The dynamic binding status between the thrombin and its G-quadruplex aptamers and the stability of its interaction partners were probed using our previously established fluorescence-coupled capillary electrophoresis method. A 29-nucleic acid thrombin binding aptamer was chosen as a model to study its binding affinity with the thrombin ligand. First, the effects of the cations on the formation of G-quadruplex from unstructured 29-nucleic acid thrombin binding aptamer were examined. Second, the rapid binding kinetics between the thrombin and 6-carboxyfluorescein labeled G-quadruplex aptamer was measured. Third, the stability of G-quadruplex aptamer-thrombin complex was also examined in the presence of the interfering species. Remarkably, it was found that the complementary strand of 29-nucleic acid thrombin binding aptamer could compete with G-quadruplex aptamer and thus disassociated the G-quadruplex structure into an unstructured aptamer. These data suggest that our in-house established fluorescence-coupled capillary electrophoresis assay could be applied to binding studies of the G-quadruplex aptamers, thrombin, and their ligands, while overcoming the complicated and costly approaches currently available.
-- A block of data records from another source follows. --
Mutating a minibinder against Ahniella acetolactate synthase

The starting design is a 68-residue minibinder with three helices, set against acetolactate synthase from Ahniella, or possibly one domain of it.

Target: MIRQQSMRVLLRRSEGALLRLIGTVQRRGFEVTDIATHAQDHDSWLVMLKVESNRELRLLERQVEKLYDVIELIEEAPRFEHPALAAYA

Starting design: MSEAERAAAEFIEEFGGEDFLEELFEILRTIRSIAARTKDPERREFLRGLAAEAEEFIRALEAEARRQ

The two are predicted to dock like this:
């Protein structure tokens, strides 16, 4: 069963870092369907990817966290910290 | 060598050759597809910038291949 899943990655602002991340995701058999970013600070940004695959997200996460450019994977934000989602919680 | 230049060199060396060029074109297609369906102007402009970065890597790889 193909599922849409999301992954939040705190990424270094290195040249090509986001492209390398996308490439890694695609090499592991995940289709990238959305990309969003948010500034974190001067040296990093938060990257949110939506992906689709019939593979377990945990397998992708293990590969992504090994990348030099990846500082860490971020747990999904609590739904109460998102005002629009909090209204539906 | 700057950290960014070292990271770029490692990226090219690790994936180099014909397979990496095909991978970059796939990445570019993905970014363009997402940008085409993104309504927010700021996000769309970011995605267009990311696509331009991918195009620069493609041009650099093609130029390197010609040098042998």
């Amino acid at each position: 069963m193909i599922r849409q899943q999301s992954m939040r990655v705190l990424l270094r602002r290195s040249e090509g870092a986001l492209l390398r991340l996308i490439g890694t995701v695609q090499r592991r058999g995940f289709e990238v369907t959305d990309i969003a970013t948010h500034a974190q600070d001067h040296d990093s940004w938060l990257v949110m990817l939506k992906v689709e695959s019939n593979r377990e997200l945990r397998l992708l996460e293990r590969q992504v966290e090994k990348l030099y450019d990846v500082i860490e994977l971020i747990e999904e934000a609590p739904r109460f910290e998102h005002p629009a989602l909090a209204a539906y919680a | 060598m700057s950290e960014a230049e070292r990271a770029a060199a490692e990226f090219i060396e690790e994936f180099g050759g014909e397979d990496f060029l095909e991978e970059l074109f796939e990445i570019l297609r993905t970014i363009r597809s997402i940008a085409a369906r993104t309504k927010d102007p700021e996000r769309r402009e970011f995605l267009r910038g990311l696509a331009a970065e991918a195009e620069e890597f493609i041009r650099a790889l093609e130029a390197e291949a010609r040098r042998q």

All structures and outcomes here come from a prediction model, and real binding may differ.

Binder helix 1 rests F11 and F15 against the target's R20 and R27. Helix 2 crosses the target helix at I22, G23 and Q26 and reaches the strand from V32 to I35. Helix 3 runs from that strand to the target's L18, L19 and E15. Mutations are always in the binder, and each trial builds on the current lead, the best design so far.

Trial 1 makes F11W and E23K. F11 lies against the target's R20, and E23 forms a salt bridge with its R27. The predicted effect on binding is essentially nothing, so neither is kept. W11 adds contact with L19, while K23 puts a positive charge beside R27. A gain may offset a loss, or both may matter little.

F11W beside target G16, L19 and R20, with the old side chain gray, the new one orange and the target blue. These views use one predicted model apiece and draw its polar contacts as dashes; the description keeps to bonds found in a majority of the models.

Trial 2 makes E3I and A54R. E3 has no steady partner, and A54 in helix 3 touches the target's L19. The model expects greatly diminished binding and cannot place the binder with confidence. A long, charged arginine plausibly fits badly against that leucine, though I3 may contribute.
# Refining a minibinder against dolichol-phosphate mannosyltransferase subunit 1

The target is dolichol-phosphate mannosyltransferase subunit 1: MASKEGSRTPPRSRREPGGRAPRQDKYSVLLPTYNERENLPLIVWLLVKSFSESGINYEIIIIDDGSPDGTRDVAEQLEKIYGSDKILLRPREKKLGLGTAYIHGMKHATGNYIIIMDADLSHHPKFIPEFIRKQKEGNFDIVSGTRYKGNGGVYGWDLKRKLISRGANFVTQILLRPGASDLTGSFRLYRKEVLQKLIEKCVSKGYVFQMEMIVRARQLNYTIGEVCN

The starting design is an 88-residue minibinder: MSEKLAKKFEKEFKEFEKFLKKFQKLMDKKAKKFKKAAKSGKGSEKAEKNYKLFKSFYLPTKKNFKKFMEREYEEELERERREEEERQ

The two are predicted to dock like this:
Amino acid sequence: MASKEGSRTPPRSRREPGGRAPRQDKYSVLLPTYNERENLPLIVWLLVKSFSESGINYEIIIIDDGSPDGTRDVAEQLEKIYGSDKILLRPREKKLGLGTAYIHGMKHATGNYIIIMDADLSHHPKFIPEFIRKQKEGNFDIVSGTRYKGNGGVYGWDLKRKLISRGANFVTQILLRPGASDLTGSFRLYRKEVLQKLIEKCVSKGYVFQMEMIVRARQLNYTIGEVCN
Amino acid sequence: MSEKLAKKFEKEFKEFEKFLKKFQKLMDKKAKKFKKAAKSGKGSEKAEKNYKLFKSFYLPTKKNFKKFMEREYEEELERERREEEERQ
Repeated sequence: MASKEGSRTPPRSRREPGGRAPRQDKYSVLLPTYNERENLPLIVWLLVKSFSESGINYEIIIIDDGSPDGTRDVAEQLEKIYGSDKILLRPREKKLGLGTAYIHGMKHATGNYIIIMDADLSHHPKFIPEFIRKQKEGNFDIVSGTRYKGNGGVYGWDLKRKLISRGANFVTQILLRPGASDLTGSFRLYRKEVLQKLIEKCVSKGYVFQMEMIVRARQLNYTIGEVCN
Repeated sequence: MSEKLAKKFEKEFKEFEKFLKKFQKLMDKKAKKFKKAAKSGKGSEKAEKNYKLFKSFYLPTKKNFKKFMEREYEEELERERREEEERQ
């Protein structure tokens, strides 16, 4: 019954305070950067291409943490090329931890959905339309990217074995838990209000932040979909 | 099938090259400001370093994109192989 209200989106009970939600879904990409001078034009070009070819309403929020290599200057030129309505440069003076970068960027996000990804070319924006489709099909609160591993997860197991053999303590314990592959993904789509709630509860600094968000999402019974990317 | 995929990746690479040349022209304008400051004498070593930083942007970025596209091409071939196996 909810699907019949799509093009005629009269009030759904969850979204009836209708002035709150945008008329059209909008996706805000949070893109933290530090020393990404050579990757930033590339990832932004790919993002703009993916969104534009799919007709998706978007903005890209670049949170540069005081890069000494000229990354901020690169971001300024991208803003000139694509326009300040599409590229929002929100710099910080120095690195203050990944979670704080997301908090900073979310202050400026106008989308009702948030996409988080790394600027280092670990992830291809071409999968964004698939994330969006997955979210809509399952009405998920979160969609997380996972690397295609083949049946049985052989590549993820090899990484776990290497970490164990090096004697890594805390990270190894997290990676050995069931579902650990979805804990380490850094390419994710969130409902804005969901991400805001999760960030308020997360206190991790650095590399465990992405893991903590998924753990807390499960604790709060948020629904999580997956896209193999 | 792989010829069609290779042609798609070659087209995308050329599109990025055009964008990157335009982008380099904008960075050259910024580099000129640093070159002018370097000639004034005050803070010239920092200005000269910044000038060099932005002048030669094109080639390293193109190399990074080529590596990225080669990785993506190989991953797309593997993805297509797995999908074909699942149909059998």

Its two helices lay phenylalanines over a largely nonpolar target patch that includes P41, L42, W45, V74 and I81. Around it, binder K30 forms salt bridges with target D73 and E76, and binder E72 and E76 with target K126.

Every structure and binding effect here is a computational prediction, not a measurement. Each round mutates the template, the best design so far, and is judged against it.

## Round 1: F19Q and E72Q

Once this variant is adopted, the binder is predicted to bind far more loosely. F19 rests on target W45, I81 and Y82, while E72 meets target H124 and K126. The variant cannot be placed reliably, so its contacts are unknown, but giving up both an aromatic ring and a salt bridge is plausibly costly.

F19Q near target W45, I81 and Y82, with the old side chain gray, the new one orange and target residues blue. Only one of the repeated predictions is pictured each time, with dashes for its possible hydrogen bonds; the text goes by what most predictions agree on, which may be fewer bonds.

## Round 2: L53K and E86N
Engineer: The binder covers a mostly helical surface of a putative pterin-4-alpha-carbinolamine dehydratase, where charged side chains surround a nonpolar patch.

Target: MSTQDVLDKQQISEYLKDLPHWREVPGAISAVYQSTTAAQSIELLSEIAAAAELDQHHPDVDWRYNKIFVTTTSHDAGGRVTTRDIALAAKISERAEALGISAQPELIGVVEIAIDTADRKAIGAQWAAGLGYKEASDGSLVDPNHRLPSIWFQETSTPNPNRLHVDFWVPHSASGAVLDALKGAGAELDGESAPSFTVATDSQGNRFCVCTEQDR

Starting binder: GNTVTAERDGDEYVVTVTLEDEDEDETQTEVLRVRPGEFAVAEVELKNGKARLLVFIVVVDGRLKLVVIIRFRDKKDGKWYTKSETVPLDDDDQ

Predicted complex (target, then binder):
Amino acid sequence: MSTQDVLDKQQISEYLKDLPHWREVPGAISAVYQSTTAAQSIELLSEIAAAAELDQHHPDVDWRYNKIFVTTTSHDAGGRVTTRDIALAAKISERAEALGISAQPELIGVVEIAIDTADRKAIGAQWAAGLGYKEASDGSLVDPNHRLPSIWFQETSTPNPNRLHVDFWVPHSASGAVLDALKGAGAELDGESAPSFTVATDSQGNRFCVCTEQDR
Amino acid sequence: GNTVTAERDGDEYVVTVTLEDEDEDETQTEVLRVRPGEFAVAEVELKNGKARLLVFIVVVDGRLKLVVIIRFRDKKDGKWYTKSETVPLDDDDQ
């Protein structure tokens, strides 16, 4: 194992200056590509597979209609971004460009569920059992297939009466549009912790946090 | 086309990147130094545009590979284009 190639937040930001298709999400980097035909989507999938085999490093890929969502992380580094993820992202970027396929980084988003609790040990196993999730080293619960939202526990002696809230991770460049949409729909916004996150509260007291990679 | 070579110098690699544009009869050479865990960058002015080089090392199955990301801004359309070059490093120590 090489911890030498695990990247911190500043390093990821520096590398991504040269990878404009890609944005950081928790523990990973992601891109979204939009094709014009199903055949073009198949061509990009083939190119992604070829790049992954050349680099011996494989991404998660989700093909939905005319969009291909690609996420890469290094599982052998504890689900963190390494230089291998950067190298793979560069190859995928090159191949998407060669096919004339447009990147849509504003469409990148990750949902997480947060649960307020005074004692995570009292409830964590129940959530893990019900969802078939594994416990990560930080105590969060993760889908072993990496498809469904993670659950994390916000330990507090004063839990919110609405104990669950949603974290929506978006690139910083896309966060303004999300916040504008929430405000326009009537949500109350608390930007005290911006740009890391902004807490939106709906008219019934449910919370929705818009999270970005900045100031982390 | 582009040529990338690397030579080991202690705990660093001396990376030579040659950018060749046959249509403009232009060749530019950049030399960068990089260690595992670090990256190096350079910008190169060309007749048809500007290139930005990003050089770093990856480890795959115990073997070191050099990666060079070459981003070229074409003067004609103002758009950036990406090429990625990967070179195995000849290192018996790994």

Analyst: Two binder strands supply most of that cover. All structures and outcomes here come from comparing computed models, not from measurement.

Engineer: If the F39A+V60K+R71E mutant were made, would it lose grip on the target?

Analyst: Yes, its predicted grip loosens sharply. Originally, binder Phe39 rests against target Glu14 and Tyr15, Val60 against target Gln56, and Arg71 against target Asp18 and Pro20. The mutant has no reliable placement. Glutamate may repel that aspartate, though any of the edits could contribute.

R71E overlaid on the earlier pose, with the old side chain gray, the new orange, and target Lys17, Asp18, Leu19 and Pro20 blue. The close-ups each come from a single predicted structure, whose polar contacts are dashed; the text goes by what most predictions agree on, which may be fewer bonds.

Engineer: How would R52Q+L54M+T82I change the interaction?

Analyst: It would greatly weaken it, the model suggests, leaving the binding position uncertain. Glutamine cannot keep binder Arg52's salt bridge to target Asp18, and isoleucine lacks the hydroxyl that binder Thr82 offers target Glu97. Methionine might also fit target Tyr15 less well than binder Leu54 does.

Investigation of the weak binding of a tetrahistidine‐tagged peptide to quantum dots by using capillary electrophoresis with fluorescence detection

Capillary electrophoresis with fluorescence detection was utilized to probe the self-assembly between cyanine group dye labeled tetrahistidine containing peptide and CdSe/ZnS quantum dots, inside the capillary. Quantum dots and cyanine group dye labeled tetrahistidine containing peptide were injected into the capillary one after the other and allowed to self-assemble. Their self-assembly resulted into a measurable Förster resonance energy transfer signal between quantum dots and cyanine group dye labeled tetrahistidine containing peptide. The Förster resonance energy transfer signal increased upon increasing the cyanine group dye labeled tetrahistidine containing peptide/quantum dot molar ratio and reached a plateau at the 32/1 molar ratio. Additionally, the Förster resonance energy transfer signal was also affected by the increment of the interval time of injection and the sampling time. Online ligand exchange experiments were used to assess, the potential of a monovalent ligand of imidazole and a hexavalent ligand peptide, to displace surface bound cyanine group dye labeled peptide ligands from the quantum dots surface. Under optimal conditions, a linear relationship between the integrated peak areas and hexavalent ligand peptide was obtained at a hexavalent ligand concentration range of 0-0.5 mM. Therefore, the present assay has the potential to be applied in the online ligands detection.